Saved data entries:

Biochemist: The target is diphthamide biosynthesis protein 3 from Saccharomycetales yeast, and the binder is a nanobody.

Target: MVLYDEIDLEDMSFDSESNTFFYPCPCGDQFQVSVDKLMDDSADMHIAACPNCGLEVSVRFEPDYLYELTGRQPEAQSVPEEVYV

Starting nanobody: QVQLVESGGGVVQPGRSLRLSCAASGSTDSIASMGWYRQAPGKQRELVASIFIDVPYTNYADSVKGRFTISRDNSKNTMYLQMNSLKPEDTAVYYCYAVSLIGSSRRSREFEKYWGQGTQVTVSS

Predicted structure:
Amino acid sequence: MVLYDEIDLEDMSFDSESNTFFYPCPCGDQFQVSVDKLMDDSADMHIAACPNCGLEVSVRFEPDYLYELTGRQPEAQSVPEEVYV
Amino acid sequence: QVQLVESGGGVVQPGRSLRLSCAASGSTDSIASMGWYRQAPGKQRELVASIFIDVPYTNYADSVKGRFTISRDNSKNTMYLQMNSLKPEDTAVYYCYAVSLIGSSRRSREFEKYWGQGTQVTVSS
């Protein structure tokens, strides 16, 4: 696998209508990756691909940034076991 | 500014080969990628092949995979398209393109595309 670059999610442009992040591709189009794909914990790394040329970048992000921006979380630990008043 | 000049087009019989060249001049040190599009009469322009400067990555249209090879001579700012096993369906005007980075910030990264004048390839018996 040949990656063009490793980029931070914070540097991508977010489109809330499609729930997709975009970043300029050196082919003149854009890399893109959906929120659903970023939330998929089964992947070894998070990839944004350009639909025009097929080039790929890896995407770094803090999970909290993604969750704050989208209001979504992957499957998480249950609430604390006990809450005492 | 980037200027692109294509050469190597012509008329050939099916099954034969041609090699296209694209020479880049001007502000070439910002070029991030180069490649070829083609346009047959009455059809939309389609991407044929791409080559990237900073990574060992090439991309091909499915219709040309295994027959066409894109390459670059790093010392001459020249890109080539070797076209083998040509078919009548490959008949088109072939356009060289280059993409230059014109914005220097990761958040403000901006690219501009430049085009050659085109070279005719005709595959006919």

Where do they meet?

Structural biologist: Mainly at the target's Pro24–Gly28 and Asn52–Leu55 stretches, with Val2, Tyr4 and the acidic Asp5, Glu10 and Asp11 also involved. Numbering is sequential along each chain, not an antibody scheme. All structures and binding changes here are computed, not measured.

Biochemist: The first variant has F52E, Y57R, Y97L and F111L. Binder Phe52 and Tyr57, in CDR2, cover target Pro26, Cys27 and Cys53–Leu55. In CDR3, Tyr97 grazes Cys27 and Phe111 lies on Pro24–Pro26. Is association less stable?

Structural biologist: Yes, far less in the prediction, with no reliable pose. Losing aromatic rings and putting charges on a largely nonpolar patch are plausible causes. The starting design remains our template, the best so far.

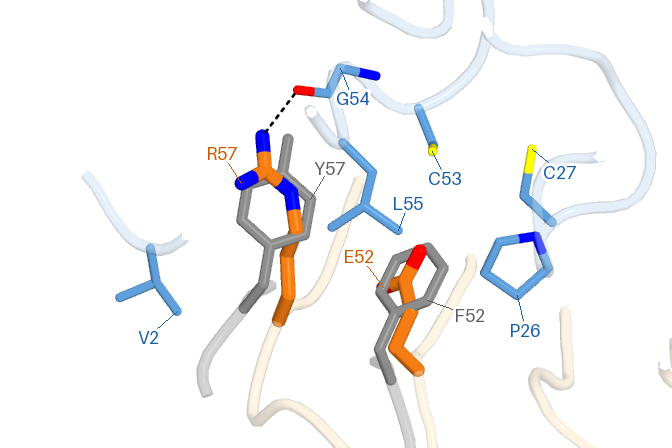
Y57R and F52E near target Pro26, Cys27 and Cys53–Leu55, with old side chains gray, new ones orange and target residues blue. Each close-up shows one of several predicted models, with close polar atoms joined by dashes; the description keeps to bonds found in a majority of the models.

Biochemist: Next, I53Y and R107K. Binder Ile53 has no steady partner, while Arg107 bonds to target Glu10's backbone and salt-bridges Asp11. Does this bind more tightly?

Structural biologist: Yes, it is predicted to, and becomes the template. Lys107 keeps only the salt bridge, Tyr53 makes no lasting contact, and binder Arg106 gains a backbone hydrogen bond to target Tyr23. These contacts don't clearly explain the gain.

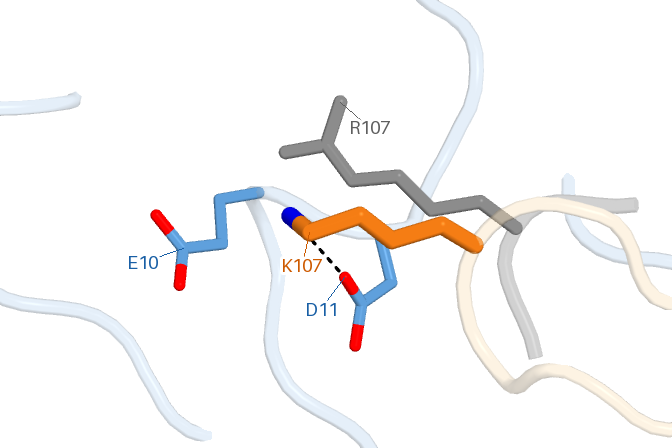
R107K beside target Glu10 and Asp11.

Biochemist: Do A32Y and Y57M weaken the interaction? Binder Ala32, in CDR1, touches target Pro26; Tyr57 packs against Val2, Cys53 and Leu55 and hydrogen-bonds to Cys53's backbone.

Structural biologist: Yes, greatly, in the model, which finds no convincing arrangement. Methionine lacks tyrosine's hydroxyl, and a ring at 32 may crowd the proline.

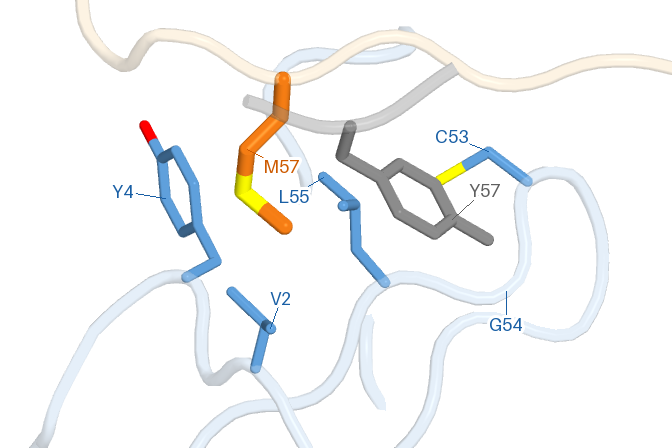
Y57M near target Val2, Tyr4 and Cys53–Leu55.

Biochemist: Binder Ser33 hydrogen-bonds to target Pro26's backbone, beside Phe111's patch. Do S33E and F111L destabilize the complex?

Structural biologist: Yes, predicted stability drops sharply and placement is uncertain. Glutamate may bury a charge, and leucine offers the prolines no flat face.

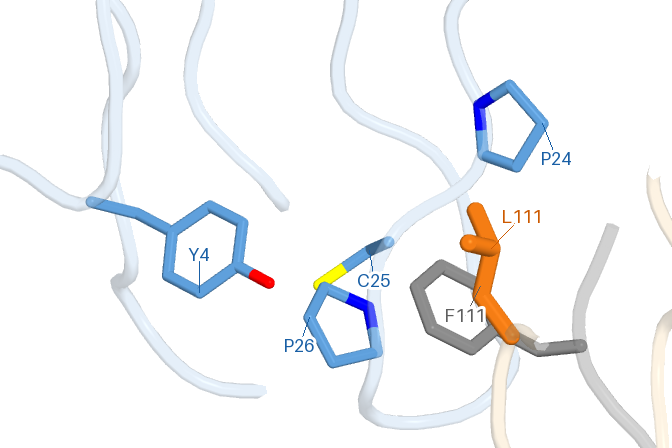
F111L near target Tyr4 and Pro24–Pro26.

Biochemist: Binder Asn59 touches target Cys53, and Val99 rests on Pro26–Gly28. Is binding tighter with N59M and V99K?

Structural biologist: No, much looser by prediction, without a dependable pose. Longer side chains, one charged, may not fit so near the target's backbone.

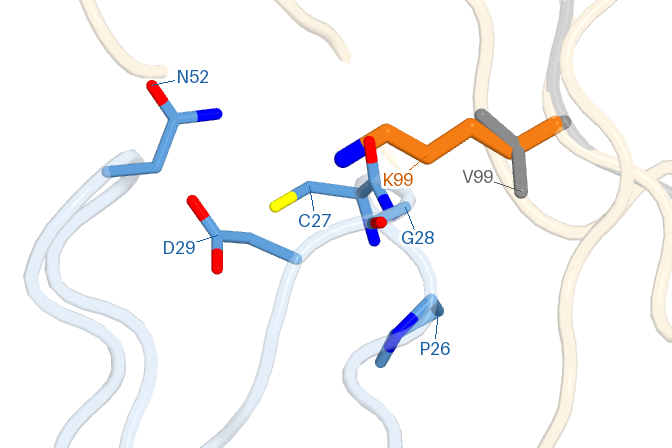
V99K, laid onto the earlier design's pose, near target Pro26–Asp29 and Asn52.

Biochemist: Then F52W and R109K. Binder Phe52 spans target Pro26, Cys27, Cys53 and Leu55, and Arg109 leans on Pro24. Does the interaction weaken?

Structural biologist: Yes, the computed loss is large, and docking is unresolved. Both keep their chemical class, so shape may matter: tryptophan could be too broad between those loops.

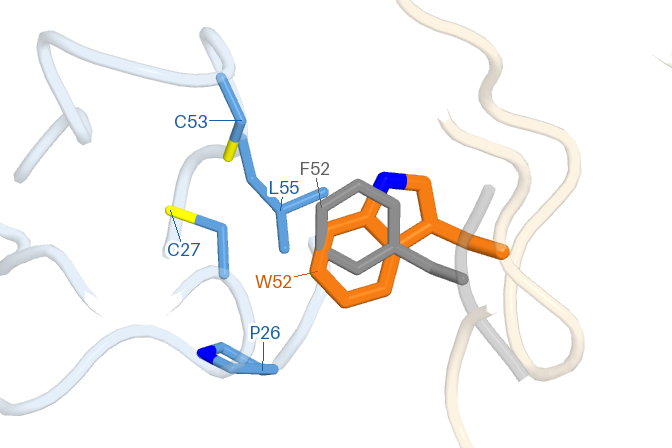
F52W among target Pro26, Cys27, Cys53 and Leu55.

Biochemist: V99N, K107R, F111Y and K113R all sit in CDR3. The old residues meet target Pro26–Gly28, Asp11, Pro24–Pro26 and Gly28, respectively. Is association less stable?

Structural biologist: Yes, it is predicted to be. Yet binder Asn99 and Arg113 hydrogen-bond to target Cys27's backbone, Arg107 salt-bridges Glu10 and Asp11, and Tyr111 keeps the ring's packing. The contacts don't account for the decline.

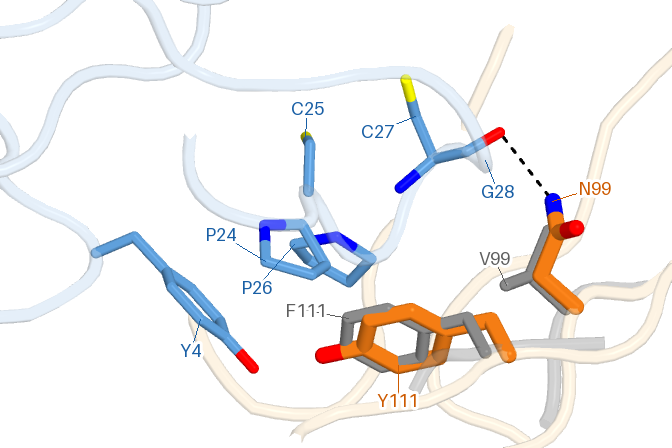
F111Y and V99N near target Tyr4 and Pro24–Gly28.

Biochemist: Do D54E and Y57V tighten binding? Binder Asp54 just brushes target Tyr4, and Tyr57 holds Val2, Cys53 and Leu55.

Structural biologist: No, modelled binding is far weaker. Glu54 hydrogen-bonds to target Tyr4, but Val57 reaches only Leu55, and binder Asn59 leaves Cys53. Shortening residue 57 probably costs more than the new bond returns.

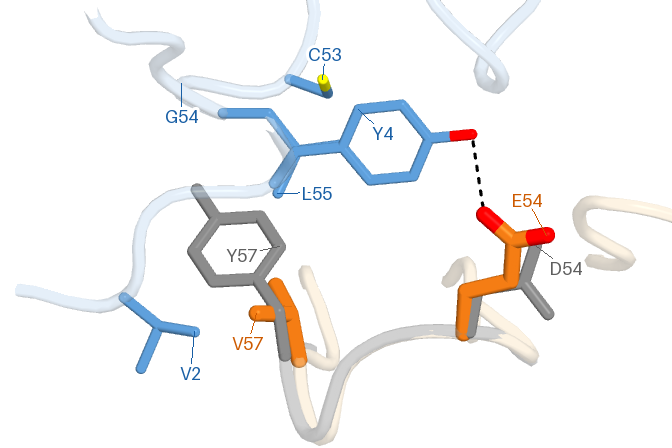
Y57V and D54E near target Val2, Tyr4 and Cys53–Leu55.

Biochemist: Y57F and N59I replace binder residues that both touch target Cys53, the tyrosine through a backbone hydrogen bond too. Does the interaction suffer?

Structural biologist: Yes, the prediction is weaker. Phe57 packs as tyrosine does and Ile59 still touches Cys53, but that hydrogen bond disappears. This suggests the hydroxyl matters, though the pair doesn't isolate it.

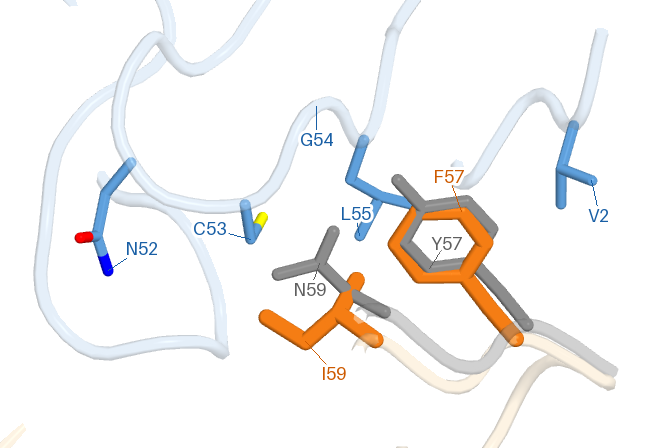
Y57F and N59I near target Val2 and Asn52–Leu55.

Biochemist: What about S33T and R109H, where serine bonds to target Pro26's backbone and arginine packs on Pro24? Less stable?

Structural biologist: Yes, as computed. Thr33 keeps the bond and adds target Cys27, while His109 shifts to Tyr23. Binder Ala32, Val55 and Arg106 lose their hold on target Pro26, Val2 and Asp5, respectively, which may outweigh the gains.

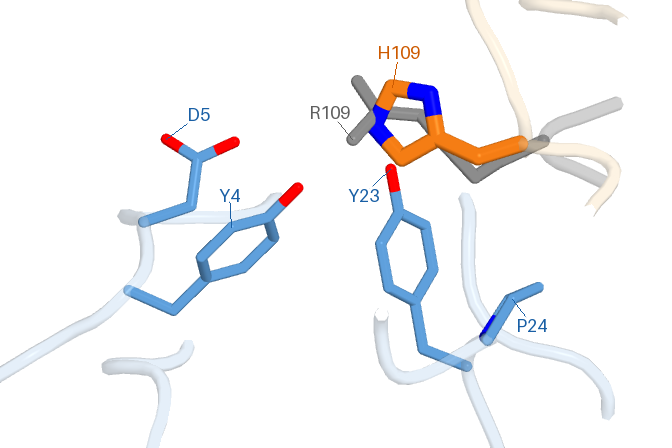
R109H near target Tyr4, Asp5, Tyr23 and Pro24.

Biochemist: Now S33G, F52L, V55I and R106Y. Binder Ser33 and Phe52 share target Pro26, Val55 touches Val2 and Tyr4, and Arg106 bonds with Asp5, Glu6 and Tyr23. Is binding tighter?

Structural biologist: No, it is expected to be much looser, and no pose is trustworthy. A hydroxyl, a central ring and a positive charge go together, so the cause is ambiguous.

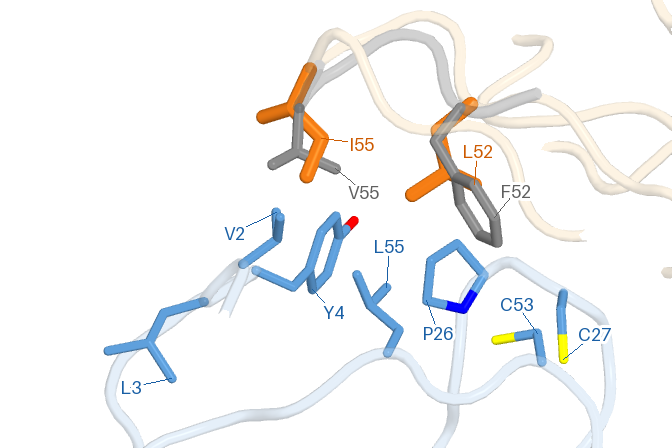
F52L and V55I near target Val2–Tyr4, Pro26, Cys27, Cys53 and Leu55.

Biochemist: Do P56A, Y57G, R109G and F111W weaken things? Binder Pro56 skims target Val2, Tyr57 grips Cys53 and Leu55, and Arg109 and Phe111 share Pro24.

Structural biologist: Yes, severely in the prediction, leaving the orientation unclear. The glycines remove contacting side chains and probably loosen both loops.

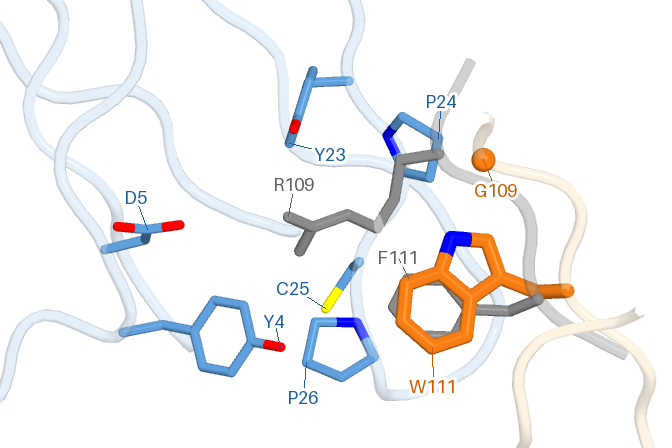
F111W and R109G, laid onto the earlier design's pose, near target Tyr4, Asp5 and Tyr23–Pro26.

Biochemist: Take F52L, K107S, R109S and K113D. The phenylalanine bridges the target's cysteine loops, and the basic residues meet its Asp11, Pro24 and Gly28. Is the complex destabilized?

# WHAT YOU WILL DO:
Copy out every line of the data in which the word "bonds" is found.

# RESPONSE TO THE EXERCISE:
Y57R and F52E near target Pro26, Cys27 and Cys53–Leu55, with old side chains gray, new ones orange and target residues blue. Each close-up shows one of several predicted models, with close polar atoms joined by dashes; the description keeps to bonds found in a majority of the models.
Biochemist: Next, I53Y and R107K. Binder Ile53 has no steady partner, while Arg107 bonds to target Glu10's backbone and salt-bridges Asp11. Does this bind more tightly?
Biochemist: Do A32Y and Y57M weaken the interaction? Binder Ala32, in CDR1, touches target Pro26; Tyr57 packs against Val2, Cys53 and Leu55 and hydrogen-bonds to Cys53's backbone.
Biochemist: Binder Ser33 hydrogen-bonds to target Pro26's backbone, beside Phe111's patch. Do S33E and F111L destabilize the complex?
Structural biologist: No, modelled binding is far weaker. Glu54 hydrogen-bonds to target Tyr4, but Val57 reaches only Leu55, and binder Asn59 leaves Cys53. Shortening residue 57 probably costs more than the new bond returns.
Biochemist: What about S33T and R109H, where serine bonds to target Pro26's backbone and arginine packs on Pro24? Less stable?
Biochemist: Now S33G, F52L, V55I and R106Y. Binder Ser33 and Phe52 share target Pro26, Val55 touches Val2 and Tyr4, and Arg106 bonds with Asp5, Glu6 and Tyr23. Is binding tighter?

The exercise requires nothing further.